Kesejukan itu kembali menyiramiku. Sejak masa pelatihan aku sudah merasakan hal yang sama, tapi selalu tak jelas bentuknya. Karena aku juga bingung apa itu. Tapi, setelah aku melihat dengan mata kepalaku sendiri bangunan reliji itu, rasa itu mulai samar bentuknya, hampir teraba tapi tetap saja membuat kepalaku pusing. Akupun menggeleng keras agar pikiran itu segera hilang. Lalu, aku melihat kesekeliling untuk segera menghapus penat yang kurasakan, namun rasa itu semakin menggebu. Aku mengenal jalan ini. Aku merasa pernah berjalan berulang kali disini.

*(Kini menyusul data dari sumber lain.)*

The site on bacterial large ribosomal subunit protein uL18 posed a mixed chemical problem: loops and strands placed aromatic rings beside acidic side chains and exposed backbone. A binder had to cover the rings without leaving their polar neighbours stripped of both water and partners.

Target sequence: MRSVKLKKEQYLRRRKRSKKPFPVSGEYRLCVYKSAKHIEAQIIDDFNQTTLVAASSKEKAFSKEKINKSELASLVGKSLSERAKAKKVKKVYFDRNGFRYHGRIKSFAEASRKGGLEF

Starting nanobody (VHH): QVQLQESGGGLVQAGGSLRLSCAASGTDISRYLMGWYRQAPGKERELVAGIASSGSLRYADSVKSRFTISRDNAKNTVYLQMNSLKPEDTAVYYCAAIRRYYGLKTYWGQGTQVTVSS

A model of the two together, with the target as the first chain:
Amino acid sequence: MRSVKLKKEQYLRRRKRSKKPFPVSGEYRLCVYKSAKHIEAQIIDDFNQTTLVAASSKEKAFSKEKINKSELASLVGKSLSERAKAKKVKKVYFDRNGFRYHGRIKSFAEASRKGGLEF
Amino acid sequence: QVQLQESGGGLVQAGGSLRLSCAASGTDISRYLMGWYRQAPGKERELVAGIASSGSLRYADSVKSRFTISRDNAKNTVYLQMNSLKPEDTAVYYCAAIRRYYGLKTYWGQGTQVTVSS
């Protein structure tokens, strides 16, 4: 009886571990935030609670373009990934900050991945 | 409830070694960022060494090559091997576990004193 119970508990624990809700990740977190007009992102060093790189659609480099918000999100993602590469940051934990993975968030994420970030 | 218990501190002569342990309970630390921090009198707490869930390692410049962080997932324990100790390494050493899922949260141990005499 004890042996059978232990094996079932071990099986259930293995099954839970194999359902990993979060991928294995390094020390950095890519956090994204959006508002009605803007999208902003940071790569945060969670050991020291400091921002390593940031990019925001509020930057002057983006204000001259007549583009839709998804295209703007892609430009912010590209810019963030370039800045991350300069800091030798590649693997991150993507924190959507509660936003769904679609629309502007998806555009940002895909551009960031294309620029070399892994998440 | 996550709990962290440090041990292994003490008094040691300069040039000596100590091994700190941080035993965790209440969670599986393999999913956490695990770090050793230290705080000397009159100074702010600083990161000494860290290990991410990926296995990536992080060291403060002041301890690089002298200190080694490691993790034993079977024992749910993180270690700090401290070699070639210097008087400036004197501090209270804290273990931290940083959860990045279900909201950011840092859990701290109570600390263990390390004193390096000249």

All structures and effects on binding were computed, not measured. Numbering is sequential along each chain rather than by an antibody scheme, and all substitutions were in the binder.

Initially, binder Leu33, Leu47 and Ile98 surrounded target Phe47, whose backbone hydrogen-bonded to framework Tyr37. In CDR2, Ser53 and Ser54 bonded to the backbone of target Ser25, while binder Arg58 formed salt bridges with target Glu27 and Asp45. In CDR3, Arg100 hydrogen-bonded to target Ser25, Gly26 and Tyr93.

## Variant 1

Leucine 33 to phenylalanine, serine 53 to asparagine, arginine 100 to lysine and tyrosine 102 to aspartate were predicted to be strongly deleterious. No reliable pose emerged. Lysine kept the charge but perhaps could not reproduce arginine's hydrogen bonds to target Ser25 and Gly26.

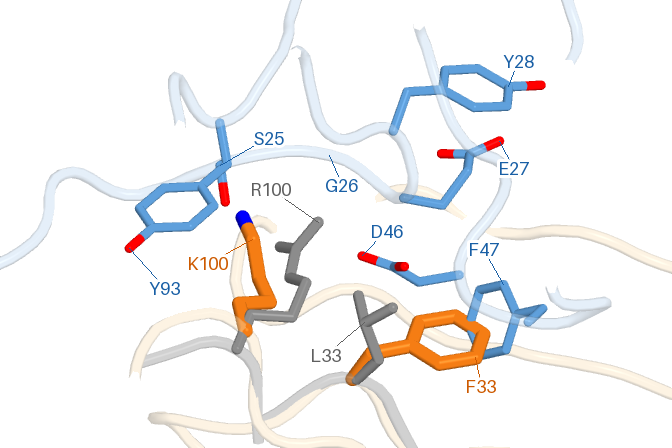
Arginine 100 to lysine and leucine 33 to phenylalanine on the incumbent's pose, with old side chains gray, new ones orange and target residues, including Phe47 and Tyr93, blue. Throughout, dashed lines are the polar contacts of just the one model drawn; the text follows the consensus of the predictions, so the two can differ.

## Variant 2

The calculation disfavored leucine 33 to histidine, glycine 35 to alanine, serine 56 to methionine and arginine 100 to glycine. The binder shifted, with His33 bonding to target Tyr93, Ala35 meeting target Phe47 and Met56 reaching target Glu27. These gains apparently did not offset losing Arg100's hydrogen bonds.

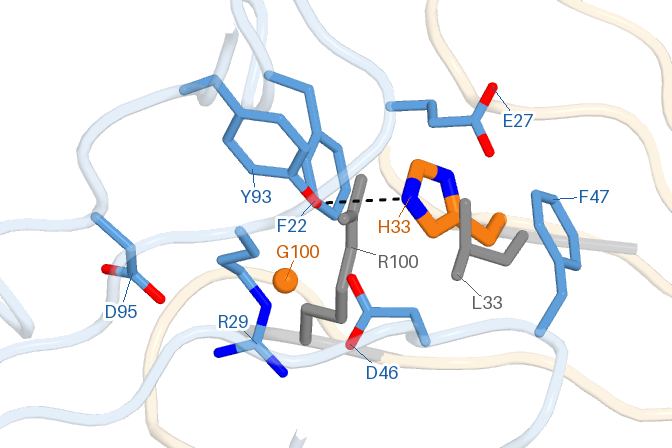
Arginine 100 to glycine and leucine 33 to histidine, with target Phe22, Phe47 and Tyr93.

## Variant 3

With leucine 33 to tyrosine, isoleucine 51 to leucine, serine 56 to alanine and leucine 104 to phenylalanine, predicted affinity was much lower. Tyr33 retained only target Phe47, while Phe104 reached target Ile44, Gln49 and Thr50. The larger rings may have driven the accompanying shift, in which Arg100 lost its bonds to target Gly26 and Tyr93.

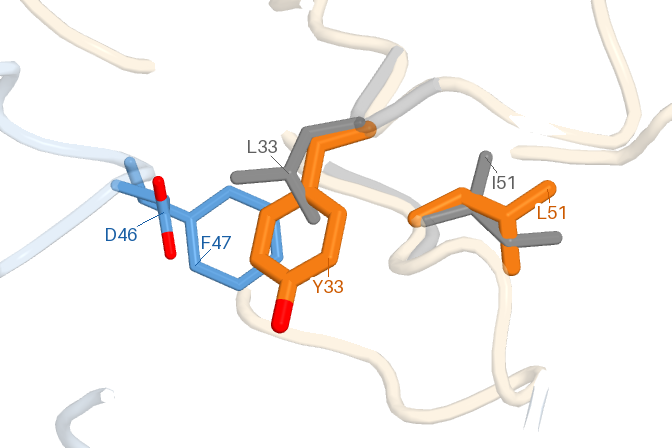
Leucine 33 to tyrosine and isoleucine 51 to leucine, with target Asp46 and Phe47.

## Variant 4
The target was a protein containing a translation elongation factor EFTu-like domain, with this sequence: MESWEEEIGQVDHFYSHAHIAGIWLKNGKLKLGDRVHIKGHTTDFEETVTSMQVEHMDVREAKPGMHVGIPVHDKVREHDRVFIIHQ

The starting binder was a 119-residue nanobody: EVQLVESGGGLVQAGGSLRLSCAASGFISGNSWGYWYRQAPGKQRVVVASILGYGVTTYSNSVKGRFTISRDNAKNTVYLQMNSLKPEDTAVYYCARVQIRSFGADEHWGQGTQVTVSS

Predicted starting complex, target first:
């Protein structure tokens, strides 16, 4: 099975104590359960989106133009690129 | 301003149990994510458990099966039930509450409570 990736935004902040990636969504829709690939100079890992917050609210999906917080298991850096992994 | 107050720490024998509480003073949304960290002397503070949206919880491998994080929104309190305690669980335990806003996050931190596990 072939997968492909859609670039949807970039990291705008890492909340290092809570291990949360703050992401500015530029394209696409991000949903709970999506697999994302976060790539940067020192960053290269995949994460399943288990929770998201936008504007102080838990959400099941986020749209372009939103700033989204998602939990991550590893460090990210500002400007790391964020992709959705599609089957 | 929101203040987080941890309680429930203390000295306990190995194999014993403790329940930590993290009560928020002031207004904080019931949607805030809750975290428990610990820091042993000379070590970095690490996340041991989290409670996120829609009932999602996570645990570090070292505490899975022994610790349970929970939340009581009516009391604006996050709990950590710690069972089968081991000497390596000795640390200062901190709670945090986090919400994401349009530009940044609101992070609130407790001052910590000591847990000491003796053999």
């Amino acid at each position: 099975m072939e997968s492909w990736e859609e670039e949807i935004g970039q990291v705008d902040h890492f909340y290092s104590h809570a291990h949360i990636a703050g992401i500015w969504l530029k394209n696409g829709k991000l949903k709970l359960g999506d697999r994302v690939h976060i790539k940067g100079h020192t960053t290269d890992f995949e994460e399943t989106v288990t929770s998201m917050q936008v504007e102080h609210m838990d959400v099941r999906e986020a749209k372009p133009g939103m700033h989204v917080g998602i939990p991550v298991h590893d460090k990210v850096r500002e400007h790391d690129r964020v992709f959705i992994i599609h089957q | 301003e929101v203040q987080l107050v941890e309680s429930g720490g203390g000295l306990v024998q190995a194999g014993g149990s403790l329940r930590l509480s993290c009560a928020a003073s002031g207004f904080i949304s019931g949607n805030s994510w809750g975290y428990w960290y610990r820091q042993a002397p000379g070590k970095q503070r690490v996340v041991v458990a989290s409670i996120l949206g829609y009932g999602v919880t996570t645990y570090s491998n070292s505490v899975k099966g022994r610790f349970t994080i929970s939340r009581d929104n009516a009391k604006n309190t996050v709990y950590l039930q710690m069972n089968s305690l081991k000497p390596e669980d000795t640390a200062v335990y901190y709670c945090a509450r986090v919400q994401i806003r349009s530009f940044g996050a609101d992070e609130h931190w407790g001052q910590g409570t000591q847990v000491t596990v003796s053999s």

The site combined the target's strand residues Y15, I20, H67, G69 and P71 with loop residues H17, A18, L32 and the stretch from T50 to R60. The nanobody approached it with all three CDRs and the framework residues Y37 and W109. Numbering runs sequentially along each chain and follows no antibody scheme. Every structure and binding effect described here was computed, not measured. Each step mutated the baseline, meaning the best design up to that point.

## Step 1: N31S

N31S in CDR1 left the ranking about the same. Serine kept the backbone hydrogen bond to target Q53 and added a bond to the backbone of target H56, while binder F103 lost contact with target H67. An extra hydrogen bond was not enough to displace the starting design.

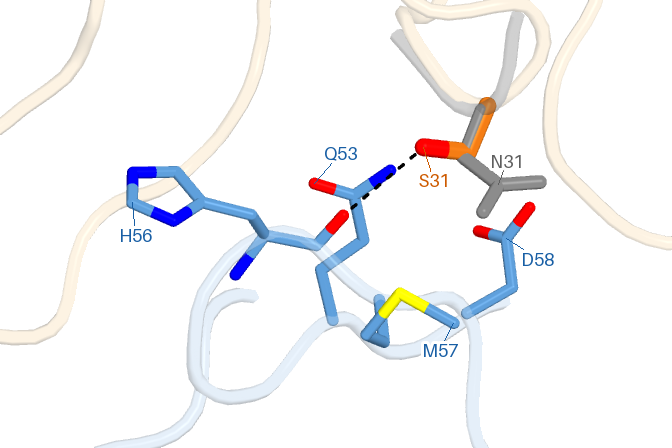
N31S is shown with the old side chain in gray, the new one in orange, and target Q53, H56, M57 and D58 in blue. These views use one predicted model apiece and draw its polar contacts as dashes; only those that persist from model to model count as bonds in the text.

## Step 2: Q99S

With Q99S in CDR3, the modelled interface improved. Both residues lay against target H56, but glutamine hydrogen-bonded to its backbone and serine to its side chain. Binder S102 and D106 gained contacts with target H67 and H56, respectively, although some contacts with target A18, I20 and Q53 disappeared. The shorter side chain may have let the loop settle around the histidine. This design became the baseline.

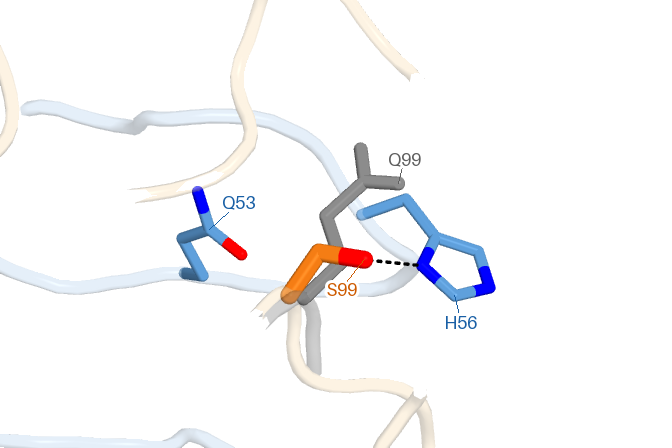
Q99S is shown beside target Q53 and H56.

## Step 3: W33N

Penuh canda, penuh tawa dan penuh kedamaian. Tapi, lagi-lagi bentuk itu tidak sempurna.
" Harry, are you ok? " Richard mulai mencium gelagatku.
" Yes, I'm ok, sir . " Jawabku menetralkan.
" Aku yakin kau pasti sangat lelah. Baiklah aku akan mengantarmu ke hotel, agar kau bisa istrirahat dan esok adalah hari perjuanganmu. "
" aku pikir juga seperti itu." Setujuku.
Setibanya di hotel, aku sedikit merasa lega. Sesaat ku temani Richard berbincang dengan gadis receptionist. Aku mengambil kunci yang diberikan oleh gadis itu, tak sengaja aku melihat nama yang tercantum di pakaiannya 'Maria', aku tak yakin itu nama aslinya. Langkah ku percepat, karena kelelahanku mulai bertambah.
Aku disapa lembut oleh seorang gadis pelayan hotel yang tampak jelas garis wajah Acehnya, namun ia tidak seperti gadis yang kutemui di bandara tadi, rambutnya tergerai lepas dengan sedikit warna merah ditengahnya. Aku kembali tersenyum. Dia pasti korban teamku, batinku berbisik . Kemudian aku membuka pintu kamarku dan segera beristirahat.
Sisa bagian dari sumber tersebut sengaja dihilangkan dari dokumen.